Anyway, on the writing front, I've done a flash fiction piece, attended and chaired the writers group on Saturday, and afterwards spent time in the library doing some research for both novel, and a new short story. And then, for no good reason at all, I started to feel low. As if a black shadow had fell over me, and the nagging voice of doubt crept up on me, trying its best to fill me with angst! It wasn't even saying anything in particular, in fact it was more a feeling of foreboding about many things. I'm sure many of you reading this can identfy with me.
I didn't see it coming, and have tried hard to kick it into touch today. Self-doubt is one of the worst enemies of the writer, and I can't allow it to take hold. I'm giving myself permission to calm down, and look at the big picture. I'm a creative, we're notoriously good at this whole self doubt thing, its destructive, and I'm not buying into it! This week I'm going to clear my head of all this nonsense, and find the cure.

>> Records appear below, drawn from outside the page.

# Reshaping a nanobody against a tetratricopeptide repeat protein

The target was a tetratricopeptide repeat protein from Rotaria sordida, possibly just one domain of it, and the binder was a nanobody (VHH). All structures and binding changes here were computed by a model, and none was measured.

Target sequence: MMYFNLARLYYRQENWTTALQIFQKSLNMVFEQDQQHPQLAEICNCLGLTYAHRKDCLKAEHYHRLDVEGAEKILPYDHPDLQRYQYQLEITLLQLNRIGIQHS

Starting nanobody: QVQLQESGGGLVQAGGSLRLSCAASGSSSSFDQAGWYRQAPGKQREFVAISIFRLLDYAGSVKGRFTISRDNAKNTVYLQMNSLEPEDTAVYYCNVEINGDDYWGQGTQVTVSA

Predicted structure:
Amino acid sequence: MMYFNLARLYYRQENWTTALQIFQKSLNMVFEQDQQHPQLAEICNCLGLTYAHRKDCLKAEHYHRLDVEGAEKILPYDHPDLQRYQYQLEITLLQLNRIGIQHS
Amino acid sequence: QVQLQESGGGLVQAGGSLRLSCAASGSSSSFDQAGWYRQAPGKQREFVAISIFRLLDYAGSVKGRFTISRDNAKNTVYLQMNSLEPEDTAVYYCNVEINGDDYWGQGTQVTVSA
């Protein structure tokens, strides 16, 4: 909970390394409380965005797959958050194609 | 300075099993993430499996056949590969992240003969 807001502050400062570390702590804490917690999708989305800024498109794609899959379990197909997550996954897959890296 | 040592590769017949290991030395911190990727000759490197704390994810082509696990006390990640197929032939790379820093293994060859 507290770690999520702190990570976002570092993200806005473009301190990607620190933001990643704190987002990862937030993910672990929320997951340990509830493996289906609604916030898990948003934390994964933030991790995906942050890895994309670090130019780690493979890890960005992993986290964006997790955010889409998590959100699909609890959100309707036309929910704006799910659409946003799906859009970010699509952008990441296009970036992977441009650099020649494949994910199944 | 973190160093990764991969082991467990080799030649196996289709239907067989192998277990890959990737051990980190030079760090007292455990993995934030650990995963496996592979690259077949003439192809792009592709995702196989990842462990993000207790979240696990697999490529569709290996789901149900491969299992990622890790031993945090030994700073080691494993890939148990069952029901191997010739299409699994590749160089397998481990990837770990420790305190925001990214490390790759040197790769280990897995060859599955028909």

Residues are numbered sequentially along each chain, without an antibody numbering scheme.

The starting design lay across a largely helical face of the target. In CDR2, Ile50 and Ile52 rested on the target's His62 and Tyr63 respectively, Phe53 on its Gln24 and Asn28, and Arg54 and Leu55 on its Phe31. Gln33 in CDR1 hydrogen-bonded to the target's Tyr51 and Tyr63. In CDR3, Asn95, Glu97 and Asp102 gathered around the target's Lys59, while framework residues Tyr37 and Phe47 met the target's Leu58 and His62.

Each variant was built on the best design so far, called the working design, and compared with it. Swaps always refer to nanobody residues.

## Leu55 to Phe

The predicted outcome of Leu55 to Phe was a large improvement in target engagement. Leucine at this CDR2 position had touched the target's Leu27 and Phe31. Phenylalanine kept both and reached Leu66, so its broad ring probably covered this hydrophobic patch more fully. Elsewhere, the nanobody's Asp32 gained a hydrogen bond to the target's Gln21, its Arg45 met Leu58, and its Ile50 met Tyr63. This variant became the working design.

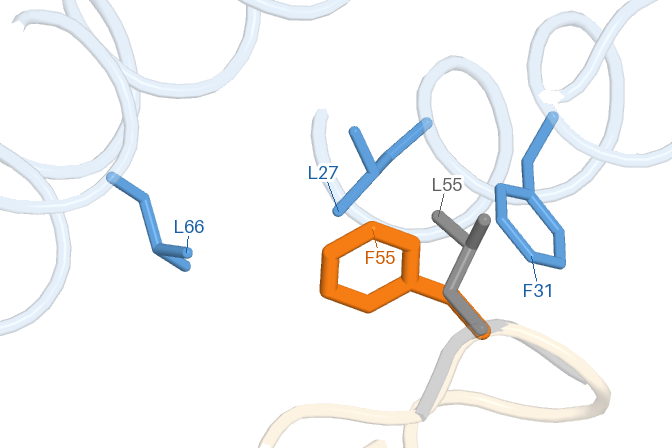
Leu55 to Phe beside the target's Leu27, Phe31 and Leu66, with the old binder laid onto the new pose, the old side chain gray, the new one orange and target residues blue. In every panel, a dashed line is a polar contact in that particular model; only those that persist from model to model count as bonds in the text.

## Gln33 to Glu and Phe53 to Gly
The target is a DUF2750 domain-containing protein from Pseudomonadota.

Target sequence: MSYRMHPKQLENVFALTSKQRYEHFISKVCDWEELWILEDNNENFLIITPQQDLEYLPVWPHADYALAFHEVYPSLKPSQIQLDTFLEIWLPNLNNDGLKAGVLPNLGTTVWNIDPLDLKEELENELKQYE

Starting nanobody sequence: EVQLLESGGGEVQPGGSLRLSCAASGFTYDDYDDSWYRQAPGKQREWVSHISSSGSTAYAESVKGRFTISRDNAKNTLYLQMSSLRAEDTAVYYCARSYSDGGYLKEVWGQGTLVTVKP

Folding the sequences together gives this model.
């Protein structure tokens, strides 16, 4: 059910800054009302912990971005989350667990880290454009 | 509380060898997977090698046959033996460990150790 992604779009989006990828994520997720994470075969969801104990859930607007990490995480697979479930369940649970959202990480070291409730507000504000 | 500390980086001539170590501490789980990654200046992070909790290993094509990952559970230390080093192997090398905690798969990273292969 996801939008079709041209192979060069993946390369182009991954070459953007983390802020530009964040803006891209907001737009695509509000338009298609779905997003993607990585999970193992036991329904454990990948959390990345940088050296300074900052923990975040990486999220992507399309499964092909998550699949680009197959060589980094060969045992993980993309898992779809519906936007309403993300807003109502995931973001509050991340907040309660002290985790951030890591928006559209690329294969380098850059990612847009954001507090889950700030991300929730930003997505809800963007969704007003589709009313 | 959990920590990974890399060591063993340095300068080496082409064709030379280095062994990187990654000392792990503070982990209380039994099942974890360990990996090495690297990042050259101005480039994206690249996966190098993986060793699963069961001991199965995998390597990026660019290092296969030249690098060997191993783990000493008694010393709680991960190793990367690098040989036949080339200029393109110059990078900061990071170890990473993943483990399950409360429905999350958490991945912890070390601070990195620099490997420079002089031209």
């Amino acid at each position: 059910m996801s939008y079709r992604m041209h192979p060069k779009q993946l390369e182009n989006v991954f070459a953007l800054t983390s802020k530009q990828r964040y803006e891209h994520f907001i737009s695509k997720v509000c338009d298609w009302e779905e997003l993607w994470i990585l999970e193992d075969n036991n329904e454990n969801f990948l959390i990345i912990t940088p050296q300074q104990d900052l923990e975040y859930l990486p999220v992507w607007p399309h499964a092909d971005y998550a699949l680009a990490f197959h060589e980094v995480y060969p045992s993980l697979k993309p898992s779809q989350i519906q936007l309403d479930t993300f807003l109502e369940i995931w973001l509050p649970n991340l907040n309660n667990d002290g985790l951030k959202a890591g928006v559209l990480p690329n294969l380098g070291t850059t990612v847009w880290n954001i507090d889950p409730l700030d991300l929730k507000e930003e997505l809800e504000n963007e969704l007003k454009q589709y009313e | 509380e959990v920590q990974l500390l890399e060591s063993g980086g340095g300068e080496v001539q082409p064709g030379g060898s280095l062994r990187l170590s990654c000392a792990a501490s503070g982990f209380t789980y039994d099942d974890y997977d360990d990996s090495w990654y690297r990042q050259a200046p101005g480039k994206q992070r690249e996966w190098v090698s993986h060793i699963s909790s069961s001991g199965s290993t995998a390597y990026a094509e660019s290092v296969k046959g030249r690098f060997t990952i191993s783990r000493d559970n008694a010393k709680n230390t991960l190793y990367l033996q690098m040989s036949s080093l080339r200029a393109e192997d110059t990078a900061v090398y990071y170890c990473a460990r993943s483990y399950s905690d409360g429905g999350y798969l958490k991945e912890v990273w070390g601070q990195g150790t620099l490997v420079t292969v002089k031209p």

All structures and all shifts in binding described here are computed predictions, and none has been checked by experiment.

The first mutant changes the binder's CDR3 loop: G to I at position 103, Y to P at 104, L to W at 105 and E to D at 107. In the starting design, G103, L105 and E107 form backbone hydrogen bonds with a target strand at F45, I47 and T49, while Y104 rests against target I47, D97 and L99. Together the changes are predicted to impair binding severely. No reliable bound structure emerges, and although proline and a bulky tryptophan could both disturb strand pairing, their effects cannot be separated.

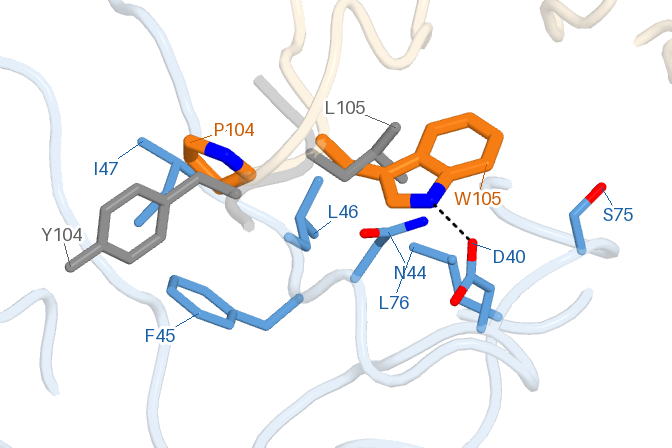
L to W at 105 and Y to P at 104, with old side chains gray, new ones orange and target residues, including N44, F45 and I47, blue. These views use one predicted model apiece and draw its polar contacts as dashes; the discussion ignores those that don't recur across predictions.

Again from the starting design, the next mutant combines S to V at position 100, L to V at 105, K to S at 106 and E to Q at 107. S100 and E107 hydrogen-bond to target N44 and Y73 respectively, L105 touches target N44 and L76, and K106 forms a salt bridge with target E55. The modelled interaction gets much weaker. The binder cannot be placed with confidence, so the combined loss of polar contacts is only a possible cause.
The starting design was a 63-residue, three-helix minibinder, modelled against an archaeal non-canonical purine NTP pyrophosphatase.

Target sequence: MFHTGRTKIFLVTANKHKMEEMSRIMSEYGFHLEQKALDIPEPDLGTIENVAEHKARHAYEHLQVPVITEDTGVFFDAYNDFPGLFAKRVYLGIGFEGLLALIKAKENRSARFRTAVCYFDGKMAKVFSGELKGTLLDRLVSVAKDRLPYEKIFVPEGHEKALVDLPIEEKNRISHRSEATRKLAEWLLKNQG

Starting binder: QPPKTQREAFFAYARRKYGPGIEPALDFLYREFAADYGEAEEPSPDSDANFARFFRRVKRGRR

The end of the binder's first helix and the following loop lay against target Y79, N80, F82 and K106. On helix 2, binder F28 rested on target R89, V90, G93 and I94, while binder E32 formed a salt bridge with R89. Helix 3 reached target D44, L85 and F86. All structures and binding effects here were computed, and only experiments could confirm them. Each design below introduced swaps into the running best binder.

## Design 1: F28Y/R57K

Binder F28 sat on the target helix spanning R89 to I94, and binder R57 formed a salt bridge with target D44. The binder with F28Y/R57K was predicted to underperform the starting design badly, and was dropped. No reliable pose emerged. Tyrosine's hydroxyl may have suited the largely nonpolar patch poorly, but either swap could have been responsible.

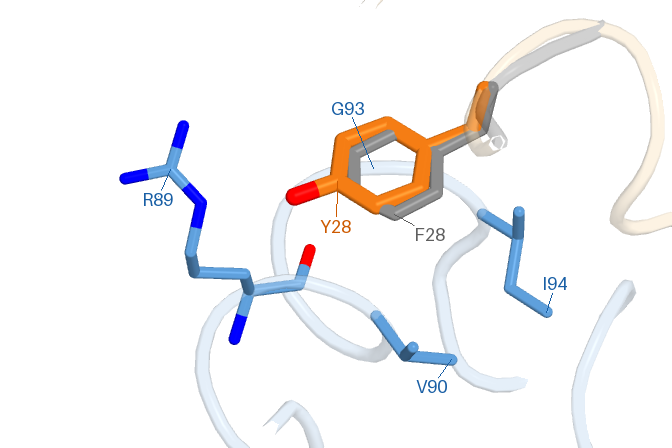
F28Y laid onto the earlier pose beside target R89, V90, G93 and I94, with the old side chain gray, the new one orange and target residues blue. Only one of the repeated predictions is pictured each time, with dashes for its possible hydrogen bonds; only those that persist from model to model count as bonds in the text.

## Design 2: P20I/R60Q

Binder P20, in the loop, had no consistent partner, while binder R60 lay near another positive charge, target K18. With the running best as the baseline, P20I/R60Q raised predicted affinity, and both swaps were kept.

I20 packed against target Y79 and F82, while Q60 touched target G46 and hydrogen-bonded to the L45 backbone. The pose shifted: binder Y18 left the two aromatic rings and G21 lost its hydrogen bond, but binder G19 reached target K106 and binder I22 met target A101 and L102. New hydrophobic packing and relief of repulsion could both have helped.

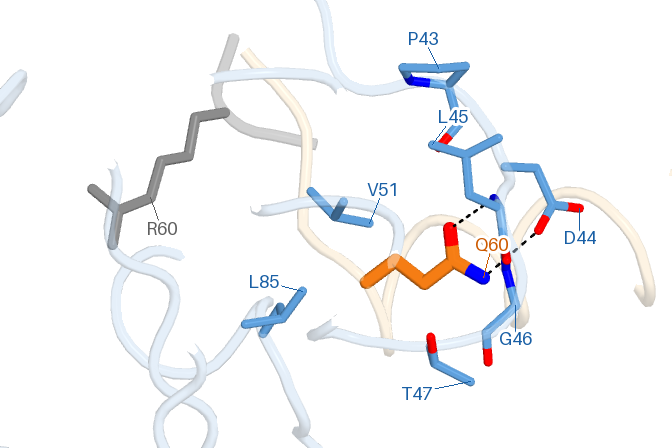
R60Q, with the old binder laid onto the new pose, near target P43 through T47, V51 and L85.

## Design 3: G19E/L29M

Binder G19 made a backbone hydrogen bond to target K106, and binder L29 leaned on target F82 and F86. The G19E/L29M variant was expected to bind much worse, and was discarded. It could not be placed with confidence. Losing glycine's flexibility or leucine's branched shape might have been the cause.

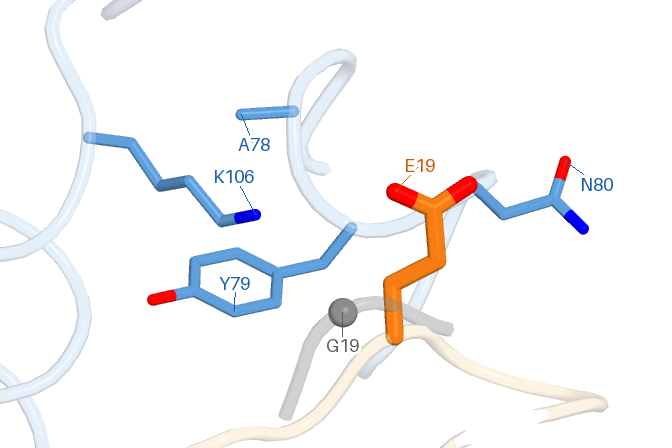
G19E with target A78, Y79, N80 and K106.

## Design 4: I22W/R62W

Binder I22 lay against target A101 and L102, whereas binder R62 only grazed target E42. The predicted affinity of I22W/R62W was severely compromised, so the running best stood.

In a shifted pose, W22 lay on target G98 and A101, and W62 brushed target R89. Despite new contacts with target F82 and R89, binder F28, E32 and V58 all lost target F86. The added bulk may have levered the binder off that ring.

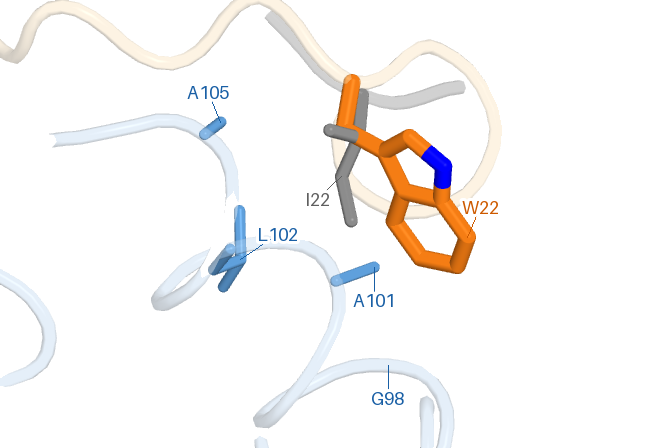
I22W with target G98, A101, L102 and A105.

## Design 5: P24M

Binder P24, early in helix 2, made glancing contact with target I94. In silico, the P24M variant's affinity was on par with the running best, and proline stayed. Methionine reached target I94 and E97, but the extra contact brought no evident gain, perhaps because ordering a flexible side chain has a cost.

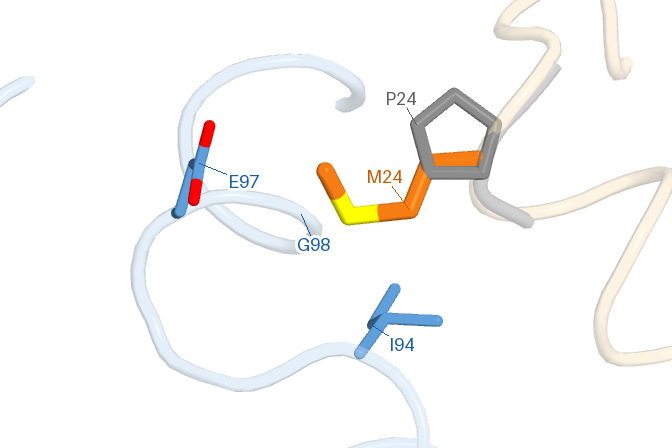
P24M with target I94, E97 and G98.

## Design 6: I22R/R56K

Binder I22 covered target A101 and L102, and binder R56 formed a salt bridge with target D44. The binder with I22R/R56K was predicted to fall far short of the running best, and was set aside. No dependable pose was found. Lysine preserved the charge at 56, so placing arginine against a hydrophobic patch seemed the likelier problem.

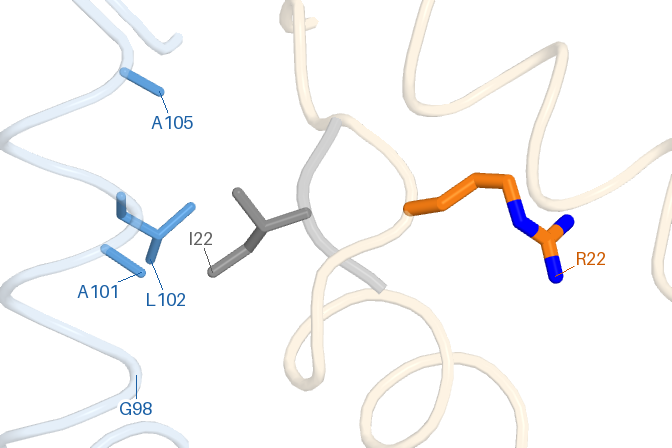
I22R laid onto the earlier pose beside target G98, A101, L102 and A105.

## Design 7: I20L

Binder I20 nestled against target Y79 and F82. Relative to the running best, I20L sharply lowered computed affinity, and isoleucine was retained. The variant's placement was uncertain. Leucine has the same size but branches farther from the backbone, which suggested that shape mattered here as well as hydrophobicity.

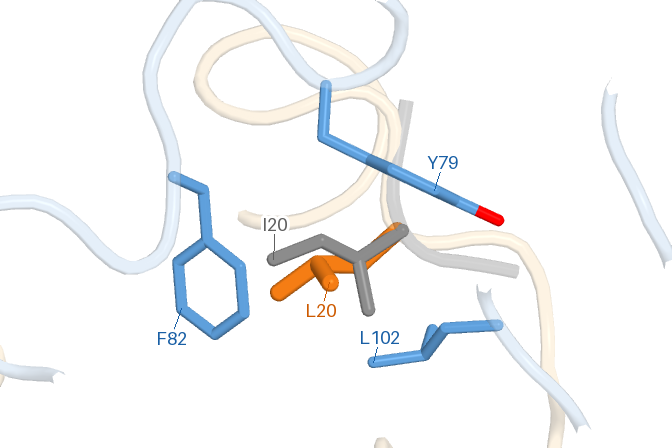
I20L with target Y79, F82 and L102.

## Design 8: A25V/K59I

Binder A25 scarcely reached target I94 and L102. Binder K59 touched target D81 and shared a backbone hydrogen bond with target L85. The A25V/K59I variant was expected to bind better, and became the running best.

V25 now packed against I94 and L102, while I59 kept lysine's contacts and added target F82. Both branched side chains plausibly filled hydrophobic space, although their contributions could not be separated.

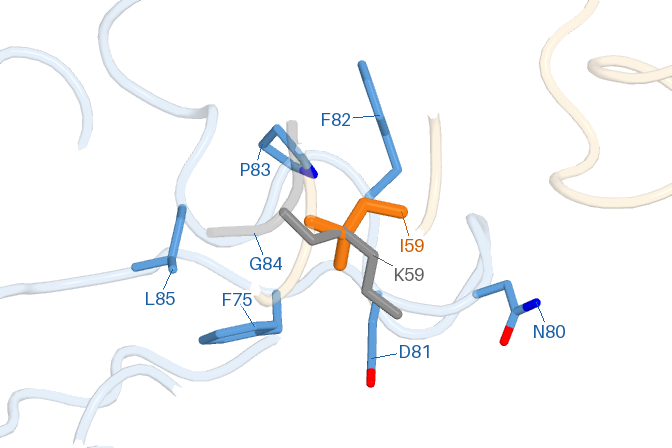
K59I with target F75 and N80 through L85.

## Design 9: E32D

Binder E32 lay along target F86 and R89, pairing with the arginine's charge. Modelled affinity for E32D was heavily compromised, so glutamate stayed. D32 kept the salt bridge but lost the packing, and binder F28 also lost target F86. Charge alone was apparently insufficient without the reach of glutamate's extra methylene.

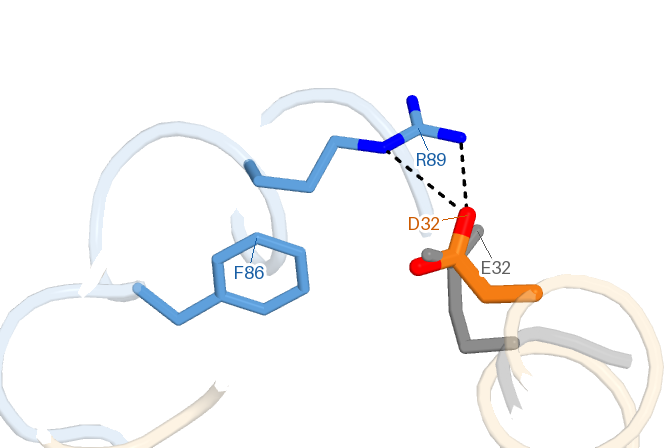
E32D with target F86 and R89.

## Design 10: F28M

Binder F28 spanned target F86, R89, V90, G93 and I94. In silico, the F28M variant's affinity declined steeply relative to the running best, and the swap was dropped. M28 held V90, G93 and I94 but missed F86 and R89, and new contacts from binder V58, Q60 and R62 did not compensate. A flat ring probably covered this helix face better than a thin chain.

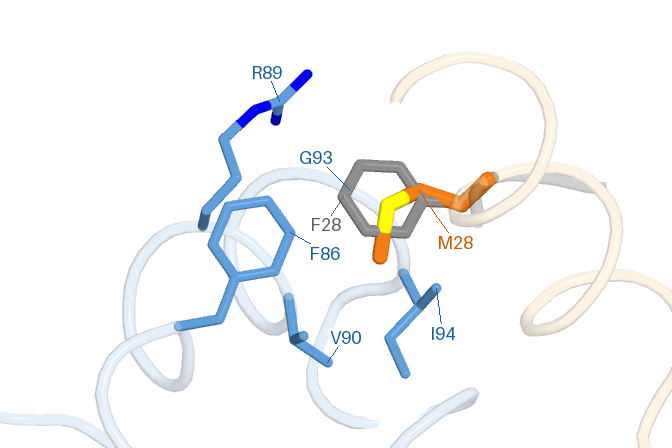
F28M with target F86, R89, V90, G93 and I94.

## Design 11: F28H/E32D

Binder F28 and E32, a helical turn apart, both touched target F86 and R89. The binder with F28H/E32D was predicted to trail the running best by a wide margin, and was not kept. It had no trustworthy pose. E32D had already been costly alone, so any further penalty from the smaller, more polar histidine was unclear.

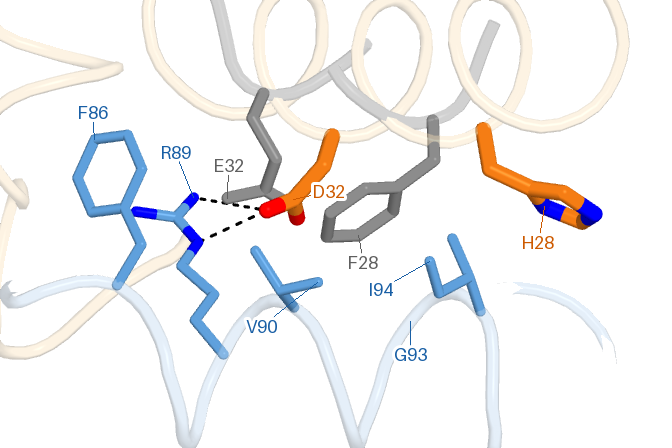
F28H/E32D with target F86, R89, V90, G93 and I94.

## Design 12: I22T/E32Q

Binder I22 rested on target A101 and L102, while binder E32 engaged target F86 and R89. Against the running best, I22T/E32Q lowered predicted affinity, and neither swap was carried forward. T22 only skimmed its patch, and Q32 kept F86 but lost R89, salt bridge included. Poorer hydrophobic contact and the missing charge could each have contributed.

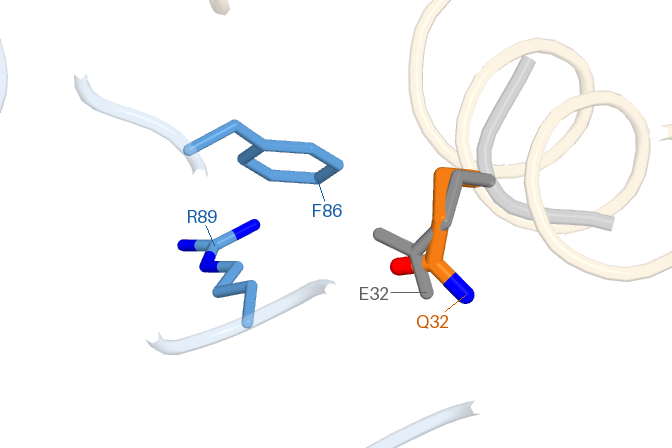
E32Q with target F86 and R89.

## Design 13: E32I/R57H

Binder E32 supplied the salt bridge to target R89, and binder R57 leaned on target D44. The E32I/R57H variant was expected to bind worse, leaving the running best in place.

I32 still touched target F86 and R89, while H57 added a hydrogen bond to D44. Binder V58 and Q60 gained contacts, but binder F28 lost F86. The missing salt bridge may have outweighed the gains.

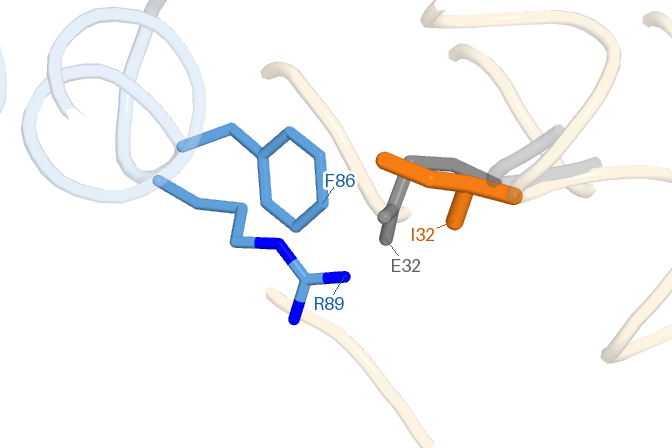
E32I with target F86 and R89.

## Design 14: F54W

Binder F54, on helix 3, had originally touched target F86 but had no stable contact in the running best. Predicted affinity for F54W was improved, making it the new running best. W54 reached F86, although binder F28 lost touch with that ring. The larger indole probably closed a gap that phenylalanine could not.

Firstly, I need to get some perspective, find space, so I'll walk, read, drink tea, eat cake, socialise, do whatever it takes to turn this around. Let my brain work out what's wrong. Okay, maybe it is a sign that something isn't quite right, some aspect of my writing life might not be working, I suspect its time management, and I need to shuffle things around, get into a new routine, maybe its that, or perhaps, I'm not really happy with a chapter, whatever it is, I'll get topside of it this week. I won't be beaten.
So tell me folks, how do you deal with self-doubt? Do you stand back and take stock? Or do you throw yourself screaming and kicking back into your WIP?